((
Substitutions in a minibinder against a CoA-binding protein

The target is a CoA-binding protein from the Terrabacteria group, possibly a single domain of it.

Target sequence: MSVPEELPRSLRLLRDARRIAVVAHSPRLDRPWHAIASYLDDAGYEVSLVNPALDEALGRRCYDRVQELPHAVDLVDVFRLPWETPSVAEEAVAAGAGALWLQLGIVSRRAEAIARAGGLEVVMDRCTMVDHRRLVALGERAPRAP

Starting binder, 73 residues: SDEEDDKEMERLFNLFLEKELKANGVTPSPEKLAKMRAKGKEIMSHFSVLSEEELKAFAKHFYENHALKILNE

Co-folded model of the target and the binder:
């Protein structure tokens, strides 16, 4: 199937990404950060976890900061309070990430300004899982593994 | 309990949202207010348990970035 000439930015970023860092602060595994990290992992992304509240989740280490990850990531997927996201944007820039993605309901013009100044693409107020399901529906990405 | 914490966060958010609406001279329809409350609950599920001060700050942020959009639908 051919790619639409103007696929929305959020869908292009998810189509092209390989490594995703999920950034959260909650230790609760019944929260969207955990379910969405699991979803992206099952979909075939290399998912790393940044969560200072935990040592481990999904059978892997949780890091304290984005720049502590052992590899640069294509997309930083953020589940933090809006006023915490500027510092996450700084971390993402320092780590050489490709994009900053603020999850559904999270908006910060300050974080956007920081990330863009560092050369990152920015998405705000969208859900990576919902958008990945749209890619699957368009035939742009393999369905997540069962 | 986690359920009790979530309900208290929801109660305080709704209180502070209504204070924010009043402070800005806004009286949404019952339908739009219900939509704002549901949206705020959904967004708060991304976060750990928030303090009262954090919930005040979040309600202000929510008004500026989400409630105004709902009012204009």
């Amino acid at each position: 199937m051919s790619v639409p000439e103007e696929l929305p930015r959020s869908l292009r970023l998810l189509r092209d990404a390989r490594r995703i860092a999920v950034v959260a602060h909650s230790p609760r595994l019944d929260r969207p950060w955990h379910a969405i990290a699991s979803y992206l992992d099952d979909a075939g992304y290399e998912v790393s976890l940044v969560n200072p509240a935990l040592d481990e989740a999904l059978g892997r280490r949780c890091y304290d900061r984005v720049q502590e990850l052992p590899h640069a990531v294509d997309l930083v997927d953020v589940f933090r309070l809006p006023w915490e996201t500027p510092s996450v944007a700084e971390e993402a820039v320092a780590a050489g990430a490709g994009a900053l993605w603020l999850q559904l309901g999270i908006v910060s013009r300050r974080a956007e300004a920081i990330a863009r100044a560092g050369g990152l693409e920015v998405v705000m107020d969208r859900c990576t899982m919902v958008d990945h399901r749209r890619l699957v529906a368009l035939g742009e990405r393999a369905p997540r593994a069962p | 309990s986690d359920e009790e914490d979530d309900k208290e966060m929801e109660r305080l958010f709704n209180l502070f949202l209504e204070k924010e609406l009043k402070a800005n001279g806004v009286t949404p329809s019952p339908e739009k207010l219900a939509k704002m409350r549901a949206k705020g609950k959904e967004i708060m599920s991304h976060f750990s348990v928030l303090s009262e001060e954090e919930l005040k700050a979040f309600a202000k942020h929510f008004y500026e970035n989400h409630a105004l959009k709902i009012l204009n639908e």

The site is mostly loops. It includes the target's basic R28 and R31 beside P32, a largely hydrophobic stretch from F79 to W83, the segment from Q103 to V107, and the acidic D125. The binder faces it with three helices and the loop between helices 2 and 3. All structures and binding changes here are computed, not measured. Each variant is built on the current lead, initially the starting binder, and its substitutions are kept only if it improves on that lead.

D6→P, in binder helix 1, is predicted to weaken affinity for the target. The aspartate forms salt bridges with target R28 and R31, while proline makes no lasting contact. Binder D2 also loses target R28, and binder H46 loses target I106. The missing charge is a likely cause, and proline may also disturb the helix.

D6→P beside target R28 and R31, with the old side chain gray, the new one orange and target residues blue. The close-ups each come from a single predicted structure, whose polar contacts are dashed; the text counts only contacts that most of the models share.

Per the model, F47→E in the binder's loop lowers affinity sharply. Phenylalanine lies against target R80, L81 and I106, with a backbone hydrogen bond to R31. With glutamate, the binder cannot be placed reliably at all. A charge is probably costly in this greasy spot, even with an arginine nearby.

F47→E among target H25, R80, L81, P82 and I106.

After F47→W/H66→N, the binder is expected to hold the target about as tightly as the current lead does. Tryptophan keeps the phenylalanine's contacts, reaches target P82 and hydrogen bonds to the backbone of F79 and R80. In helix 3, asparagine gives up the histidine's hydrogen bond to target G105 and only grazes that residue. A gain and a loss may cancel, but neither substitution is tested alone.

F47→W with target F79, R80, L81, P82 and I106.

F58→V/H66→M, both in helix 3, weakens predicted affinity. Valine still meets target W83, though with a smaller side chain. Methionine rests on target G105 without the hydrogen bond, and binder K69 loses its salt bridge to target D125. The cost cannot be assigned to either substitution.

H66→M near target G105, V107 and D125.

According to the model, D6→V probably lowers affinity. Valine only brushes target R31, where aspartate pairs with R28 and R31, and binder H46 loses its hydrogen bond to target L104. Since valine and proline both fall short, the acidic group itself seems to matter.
))
((
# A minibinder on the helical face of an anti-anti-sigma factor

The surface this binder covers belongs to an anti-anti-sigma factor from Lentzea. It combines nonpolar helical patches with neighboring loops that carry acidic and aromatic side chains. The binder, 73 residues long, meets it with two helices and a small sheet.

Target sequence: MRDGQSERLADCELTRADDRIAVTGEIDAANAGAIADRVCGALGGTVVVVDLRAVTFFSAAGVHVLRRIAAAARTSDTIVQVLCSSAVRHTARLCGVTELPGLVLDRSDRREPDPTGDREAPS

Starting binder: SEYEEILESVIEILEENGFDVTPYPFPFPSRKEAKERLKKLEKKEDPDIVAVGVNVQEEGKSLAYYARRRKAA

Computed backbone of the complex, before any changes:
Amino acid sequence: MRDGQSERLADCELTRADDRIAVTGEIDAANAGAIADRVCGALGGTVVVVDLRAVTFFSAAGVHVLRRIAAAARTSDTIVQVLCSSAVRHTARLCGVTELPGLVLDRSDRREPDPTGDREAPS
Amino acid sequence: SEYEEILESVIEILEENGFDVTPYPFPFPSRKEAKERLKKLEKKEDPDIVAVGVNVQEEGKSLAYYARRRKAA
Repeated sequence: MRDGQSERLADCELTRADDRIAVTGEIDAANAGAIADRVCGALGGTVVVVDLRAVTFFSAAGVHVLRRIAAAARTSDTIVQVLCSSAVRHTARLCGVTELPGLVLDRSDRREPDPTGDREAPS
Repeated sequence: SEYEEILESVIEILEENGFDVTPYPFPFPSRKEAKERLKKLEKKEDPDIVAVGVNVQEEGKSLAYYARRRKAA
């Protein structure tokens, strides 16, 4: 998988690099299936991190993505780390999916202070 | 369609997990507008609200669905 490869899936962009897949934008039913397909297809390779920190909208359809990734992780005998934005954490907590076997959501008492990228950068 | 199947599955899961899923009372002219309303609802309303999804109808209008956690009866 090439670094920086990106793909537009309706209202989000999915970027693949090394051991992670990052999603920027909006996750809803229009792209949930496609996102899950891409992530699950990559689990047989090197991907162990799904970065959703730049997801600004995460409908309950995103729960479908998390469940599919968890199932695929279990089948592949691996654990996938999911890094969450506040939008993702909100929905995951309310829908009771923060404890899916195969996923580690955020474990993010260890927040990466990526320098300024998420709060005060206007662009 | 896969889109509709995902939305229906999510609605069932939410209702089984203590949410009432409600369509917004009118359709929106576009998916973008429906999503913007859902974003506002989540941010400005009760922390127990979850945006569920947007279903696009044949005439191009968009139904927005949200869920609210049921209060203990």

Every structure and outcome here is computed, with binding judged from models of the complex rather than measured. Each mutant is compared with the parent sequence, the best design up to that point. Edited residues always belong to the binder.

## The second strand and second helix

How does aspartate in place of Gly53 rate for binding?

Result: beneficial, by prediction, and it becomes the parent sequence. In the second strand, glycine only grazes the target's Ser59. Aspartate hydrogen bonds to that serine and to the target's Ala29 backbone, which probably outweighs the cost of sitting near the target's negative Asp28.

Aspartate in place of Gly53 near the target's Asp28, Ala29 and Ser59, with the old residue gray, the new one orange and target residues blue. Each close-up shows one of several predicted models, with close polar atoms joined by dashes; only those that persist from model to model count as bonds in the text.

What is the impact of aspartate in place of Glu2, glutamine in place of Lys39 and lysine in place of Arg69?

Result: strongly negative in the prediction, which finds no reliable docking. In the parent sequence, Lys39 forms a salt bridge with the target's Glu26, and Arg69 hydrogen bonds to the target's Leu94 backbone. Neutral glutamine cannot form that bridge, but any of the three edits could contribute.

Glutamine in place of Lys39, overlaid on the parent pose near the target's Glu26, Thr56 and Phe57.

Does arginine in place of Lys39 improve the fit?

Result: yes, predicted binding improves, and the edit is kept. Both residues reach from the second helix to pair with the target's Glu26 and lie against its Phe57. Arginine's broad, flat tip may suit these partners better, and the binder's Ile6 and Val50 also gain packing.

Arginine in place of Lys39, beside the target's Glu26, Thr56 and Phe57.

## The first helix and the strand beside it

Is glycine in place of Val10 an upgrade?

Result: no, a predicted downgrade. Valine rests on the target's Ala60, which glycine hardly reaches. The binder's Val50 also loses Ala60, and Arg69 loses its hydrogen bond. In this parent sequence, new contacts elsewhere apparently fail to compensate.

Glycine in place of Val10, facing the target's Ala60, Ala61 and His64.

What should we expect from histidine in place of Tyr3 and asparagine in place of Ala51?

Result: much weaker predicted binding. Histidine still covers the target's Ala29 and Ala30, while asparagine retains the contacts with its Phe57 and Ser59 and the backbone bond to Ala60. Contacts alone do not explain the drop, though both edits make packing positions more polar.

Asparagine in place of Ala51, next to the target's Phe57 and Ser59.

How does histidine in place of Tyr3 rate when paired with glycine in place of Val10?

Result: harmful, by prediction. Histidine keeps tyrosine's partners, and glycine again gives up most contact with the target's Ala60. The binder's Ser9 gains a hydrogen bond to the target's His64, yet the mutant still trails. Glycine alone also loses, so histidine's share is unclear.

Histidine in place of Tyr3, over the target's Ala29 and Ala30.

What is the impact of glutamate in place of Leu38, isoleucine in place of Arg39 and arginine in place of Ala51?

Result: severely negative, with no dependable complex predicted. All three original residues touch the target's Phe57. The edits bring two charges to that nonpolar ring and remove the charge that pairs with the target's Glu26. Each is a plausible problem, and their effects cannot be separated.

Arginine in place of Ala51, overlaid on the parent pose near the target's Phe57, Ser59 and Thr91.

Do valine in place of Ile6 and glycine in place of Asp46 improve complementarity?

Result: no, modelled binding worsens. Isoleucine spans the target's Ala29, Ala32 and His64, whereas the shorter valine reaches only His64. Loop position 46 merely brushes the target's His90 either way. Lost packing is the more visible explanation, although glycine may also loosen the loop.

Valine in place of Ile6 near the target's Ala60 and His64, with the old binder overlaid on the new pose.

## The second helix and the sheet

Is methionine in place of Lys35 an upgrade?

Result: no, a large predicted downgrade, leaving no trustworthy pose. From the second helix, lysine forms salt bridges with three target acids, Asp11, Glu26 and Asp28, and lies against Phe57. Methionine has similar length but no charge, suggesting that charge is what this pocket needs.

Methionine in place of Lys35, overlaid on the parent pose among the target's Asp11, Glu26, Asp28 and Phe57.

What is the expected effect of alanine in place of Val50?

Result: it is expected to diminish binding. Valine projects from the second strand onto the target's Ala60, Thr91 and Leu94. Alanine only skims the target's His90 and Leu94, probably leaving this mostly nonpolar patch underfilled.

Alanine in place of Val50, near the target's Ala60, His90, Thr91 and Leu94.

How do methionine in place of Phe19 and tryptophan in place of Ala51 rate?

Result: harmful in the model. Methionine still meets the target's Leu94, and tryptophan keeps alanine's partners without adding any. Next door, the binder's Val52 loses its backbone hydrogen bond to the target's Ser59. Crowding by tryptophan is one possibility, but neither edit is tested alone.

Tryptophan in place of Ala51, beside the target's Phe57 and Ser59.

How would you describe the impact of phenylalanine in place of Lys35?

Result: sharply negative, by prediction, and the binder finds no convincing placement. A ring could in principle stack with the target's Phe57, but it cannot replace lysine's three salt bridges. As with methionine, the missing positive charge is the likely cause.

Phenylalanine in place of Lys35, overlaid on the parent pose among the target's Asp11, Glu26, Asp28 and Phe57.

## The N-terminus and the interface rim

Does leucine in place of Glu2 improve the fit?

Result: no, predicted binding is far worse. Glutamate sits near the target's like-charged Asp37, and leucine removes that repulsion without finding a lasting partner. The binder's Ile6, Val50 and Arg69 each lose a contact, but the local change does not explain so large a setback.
))
((
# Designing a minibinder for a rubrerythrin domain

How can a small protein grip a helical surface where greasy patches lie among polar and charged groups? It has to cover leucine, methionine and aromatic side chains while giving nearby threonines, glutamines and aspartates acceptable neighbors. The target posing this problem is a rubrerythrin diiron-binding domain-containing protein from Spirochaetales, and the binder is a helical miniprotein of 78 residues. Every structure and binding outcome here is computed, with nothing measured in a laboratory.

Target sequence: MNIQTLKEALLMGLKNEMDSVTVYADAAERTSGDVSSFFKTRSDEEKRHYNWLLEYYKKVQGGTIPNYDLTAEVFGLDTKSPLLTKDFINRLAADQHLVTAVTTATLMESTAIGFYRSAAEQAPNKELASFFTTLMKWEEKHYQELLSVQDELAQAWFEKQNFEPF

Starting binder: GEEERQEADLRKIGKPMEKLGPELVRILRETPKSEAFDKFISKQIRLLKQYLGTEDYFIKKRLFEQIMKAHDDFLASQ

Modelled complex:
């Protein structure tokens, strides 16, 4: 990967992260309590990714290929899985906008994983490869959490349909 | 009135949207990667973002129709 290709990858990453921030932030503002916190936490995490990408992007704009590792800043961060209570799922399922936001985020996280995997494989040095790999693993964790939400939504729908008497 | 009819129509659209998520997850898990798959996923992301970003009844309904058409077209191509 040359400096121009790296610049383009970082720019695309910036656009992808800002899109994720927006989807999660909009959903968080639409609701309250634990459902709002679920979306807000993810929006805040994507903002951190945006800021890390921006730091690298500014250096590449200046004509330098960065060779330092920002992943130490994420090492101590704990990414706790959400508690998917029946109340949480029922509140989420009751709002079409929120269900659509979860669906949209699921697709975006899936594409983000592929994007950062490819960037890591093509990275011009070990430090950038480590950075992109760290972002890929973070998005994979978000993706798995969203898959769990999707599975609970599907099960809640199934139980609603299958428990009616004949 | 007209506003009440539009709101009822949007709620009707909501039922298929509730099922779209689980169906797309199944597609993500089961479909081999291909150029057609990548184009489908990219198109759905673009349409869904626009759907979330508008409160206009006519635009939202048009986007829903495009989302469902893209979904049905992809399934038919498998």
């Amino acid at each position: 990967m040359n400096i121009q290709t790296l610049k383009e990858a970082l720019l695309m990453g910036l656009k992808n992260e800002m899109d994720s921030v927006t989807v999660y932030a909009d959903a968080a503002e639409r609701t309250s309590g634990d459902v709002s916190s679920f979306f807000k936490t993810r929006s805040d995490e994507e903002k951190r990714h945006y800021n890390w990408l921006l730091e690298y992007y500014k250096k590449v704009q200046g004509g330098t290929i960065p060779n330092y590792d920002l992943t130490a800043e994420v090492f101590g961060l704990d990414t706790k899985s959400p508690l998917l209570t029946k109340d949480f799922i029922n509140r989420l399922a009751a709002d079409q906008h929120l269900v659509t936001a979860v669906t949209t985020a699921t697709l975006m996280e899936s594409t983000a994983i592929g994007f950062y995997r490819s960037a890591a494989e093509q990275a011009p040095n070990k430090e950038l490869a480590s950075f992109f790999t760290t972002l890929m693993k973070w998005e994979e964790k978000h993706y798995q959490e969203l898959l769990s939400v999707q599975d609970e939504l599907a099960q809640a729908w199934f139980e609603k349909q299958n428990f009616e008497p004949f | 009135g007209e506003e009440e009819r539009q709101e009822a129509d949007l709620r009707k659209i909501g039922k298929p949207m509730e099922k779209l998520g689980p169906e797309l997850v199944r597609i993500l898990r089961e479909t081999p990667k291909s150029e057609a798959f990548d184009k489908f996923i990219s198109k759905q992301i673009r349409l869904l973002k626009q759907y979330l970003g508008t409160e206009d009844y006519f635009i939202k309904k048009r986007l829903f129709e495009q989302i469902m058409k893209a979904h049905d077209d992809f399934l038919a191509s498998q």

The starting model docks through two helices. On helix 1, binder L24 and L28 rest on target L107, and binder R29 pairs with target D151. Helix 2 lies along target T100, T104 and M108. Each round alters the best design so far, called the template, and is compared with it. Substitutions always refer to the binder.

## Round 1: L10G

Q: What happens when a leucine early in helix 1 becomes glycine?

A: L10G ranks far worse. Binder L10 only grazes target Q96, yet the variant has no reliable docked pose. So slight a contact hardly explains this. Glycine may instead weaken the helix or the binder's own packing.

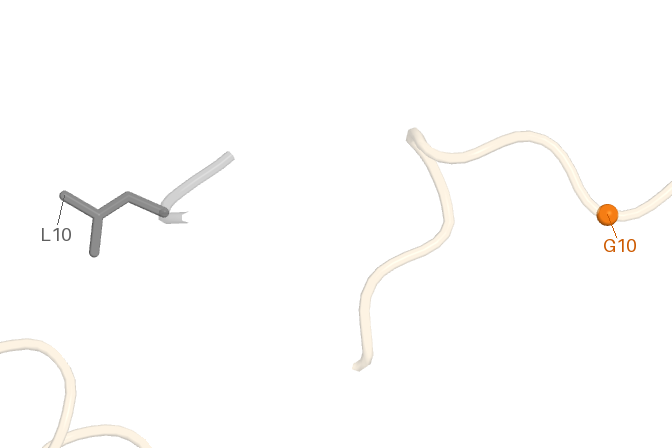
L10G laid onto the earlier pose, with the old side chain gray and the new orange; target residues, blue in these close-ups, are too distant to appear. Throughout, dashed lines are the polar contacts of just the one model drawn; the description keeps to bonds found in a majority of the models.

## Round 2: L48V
))
Set down precisely the lines above between the line holding "What is the impact of aspartate" and the line holding "Is glycine in place of Val10 an upgrade?", inclusive, and nothing beyond them.

What is the impact of aspartate in place of Glu2, glutamine in place of Lys39 and lysine in place of Arg69?

Result: strongly negative in the prediction, which finds no reliable docking. In the parent sequence, Lys39 forms a salt bridge with the target's Glu26, and Arg69 hydrogen bonds to the target's Leu94 backbone. Neutral glutamine cannot form that bridge, but any of the three edits could contribute.

Glutamine in place of Lys39, overlaid on the parent pose near the target's Glu26, Thr56 and Phe57.

Does arginine in place of Lys39 improve the fit?

Result: yes, predicted binding improves, and the edit is kept. Both residues reach from the second helix to pair with the target's Glu26 and lie against its Phe57. Arginine's broad, flat tip may suit these partners better, and the binder's Ile6 and Val50 also gain packing.

Arginine in place of Lys39, beside the target's Glu26, Thr56 and Phe57.

## The first helix and the strand beside it

Is glycine in place of Val10 an upgrade?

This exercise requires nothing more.